--- START ---
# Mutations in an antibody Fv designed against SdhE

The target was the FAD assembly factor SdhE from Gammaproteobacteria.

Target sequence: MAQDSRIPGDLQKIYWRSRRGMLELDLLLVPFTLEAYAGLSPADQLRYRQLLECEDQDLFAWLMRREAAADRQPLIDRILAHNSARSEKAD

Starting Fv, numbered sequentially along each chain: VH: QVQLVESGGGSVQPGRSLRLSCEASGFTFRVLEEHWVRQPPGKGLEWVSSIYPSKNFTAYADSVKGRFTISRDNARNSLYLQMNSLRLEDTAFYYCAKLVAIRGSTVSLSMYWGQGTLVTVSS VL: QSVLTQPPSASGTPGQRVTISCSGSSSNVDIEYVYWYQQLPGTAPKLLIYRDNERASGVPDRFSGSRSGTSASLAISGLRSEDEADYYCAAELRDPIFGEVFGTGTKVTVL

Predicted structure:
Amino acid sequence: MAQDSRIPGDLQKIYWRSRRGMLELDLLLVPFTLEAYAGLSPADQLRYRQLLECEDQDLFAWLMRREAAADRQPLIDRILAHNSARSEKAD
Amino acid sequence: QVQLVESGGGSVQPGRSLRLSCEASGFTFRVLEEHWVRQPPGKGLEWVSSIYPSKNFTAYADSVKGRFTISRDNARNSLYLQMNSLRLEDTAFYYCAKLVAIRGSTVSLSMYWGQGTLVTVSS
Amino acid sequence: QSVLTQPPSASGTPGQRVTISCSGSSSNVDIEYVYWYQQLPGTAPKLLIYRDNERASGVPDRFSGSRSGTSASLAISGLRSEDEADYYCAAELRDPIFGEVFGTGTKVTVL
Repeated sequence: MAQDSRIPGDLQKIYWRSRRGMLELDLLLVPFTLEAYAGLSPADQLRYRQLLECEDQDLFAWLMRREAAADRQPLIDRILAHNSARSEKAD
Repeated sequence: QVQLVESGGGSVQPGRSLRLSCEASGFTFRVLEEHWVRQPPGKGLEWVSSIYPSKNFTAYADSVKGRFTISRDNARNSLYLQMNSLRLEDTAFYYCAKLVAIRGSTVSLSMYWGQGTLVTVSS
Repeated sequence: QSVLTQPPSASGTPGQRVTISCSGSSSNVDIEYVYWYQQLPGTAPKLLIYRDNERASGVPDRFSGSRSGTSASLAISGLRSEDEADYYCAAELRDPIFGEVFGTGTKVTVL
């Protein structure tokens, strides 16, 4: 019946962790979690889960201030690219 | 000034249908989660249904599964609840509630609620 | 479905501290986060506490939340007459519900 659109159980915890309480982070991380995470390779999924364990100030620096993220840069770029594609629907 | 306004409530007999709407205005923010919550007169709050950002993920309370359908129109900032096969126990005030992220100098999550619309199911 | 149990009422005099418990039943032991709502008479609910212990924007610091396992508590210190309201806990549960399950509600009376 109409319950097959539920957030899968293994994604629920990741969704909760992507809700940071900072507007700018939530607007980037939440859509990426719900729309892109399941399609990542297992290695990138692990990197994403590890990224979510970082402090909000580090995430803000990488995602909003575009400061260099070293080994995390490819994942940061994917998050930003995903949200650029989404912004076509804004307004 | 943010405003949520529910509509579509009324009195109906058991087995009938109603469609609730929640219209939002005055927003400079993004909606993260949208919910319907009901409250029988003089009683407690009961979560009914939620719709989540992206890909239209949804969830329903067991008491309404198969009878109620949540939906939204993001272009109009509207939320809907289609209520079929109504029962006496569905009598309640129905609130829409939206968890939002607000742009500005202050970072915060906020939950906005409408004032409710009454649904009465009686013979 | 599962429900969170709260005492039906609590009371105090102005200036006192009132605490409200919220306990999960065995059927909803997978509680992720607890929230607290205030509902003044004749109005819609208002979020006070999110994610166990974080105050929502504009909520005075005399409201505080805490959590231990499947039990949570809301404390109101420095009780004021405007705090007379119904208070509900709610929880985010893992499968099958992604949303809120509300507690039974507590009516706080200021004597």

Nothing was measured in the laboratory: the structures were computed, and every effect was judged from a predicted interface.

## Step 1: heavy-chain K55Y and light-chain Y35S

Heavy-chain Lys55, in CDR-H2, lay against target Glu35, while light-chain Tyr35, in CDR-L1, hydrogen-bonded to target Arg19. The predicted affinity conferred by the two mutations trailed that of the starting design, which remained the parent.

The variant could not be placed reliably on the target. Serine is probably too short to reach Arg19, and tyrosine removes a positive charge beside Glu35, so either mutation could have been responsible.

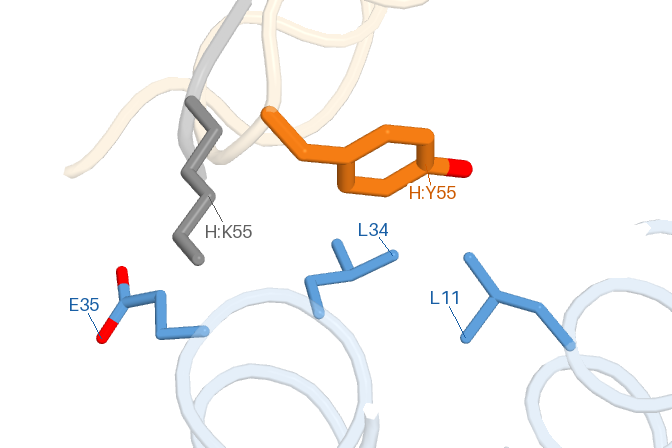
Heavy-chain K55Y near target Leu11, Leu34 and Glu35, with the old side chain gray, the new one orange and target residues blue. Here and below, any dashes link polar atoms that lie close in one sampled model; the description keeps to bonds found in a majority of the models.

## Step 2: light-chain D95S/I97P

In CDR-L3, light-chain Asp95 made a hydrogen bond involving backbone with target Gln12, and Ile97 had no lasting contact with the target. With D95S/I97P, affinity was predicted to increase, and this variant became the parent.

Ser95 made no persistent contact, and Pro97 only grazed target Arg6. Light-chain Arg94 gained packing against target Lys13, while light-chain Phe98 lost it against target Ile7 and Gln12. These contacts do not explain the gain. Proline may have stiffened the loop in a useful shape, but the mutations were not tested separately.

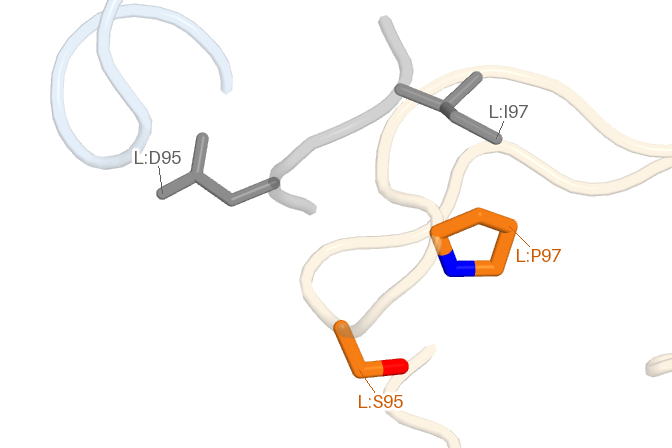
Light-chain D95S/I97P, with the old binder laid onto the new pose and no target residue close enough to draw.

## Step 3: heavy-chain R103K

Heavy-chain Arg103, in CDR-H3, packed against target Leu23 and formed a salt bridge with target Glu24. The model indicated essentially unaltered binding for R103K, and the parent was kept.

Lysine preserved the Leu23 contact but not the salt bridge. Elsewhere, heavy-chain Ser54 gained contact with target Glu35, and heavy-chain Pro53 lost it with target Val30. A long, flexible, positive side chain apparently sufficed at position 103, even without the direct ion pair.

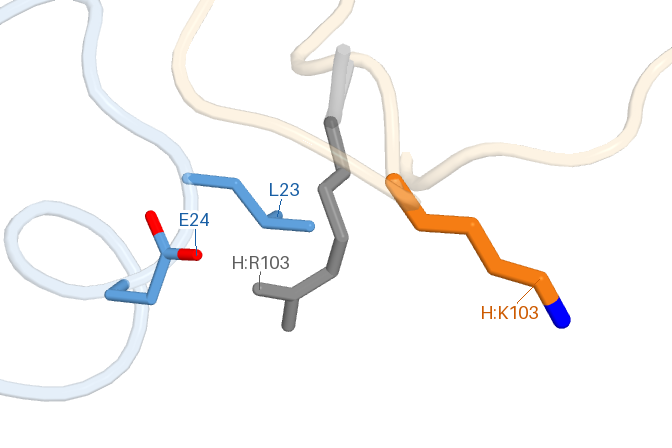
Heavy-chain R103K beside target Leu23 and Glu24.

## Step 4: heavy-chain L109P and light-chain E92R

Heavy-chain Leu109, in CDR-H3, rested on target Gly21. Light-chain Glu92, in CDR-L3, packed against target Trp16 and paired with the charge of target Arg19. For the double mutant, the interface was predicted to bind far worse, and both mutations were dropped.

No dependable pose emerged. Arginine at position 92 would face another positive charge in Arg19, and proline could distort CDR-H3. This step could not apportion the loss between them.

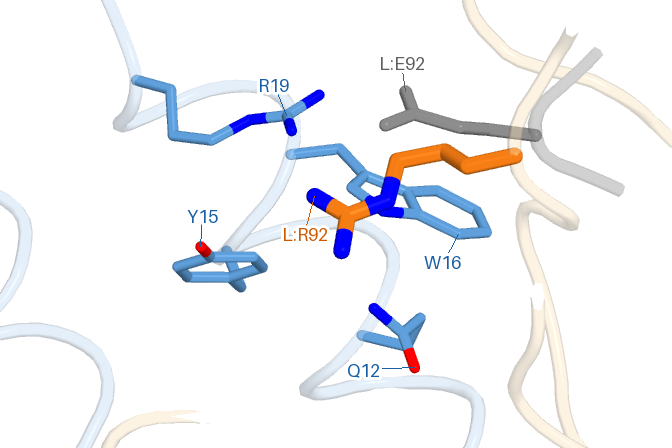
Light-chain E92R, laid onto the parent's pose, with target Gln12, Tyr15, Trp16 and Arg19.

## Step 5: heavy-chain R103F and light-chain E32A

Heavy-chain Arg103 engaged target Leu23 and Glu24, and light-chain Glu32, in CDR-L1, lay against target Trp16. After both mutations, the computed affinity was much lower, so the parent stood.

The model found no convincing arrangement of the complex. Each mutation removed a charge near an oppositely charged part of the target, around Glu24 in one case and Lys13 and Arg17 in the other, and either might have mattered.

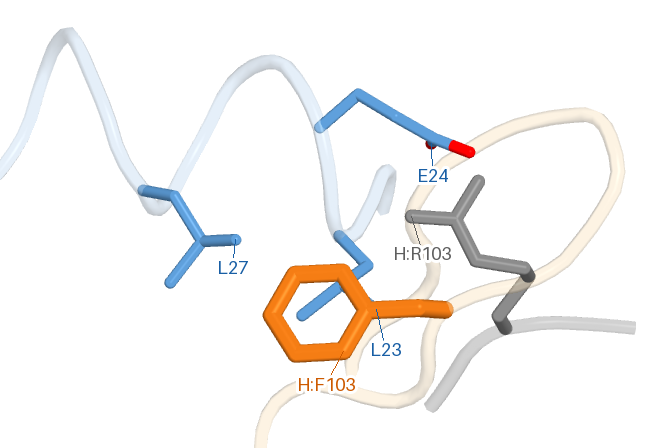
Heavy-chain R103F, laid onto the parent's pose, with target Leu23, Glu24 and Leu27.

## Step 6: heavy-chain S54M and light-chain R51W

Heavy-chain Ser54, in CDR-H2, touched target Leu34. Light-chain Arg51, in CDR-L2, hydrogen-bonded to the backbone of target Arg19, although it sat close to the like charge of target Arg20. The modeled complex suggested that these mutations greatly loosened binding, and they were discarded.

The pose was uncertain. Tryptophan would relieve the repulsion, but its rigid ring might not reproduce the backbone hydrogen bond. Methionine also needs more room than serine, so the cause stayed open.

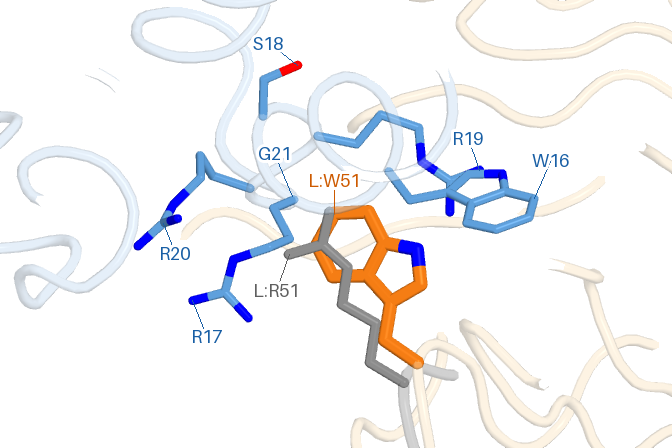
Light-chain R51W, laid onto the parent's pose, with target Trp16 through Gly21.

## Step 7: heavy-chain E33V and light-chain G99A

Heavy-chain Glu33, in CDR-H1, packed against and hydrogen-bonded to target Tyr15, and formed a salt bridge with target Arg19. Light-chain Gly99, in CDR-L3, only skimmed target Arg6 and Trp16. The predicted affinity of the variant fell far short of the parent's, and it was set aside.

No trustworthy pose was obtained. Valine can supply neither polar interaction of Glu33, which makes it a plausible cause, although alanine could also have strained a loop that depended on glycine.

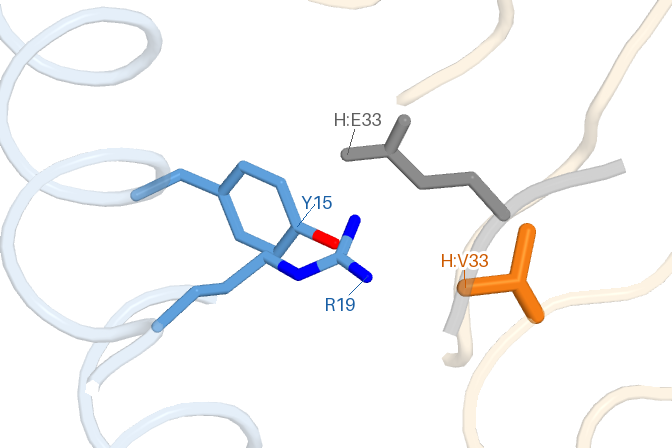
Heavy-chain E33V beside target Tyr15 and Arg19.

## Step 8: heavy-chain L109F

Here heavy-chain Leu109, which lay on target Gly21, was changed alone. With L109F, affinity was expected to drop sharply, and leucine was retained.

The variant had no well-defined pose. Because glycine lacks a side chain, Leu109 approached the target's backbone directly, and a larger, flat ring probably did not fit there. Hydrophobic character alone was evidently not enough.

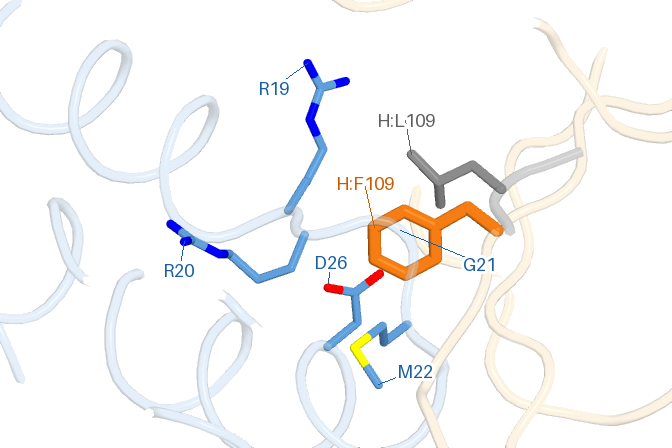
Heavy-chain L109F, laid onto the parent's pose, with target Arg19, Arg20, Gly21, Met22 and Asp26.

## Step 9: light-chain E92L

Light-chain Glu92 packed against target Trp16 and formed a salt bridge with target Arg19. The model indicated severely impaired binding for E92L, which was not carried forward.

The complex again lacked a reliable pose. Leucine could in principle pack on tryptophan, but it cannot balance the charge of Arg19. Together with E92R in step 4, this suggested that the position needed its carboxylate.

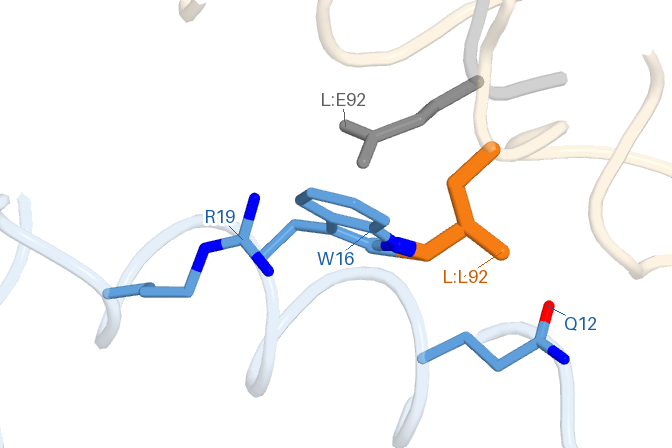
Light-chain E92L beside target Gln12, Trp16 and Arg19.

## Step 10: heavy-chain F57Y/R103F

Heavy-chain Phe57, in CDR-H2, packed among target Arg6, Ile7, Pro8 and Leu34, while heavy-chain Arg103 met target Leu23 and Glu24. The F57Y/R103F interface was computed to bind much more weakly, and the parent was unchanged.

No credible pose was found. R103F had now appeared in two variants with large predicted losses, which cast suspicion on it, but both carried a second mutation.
--- END ---
» ACTIVITY
From the entries above, list each line with "QVQLVESGGGSVQPGRSLRLSCEASGFTFRVLEEHWVRQPPGKGLEWVSSIYPSKNFTAYADSVKGRFTISRDNARNSLYLQMNSLRLEDTAFYYCAKLVAIRGSTVSLSMYWGQGTLVTVSS" in it.

» RESPONSE BOX
Starting Fv, numbered sequentially along each chain: VH: QVQLVESGGGSVQPGRSLRLSCEASGFTFRVLEEHWVRQPPGKGLEWVSSIYPSKNFTAYADSVKGRFTISRDNARNSLYLQMNSLRLEDTAFYYCAKLVAIRGSTVSLSMYWGQGTLVTVSS VL: QSVLTQPPSASGTPGQRVTISCSGSSSNVDIEYVYWYQQLPGTAPKLLIYRDNERASGVPDRFSGSRSGTSASLAISGLRSEDEADYYCAAELRDPIFGEVFGTGTKVTVL
Amino acid sequence: QVQLVESGGGSVQPGRSLRLSCEASGFTFRVLEEHWVRQPPGKGLEWVSSIYPSKNFTAYADSVKGRFTISRDNARNSLYLQMNSLRLEDTAFYYCAKLVAIRGSTVSLSMYWGQGTLVTVSS
Repeated sequence: QVQLVESGGGSVQPGRSLRLSCEASGFTFRVLEEHWVRQPPGKGLEWVSSIYPSKNFTAYADSVKGRFTISRDNARNSLYLQMNSLRLEDTAFYYCAKLVAIRGSTVSLSMYWGQGTLVTVSS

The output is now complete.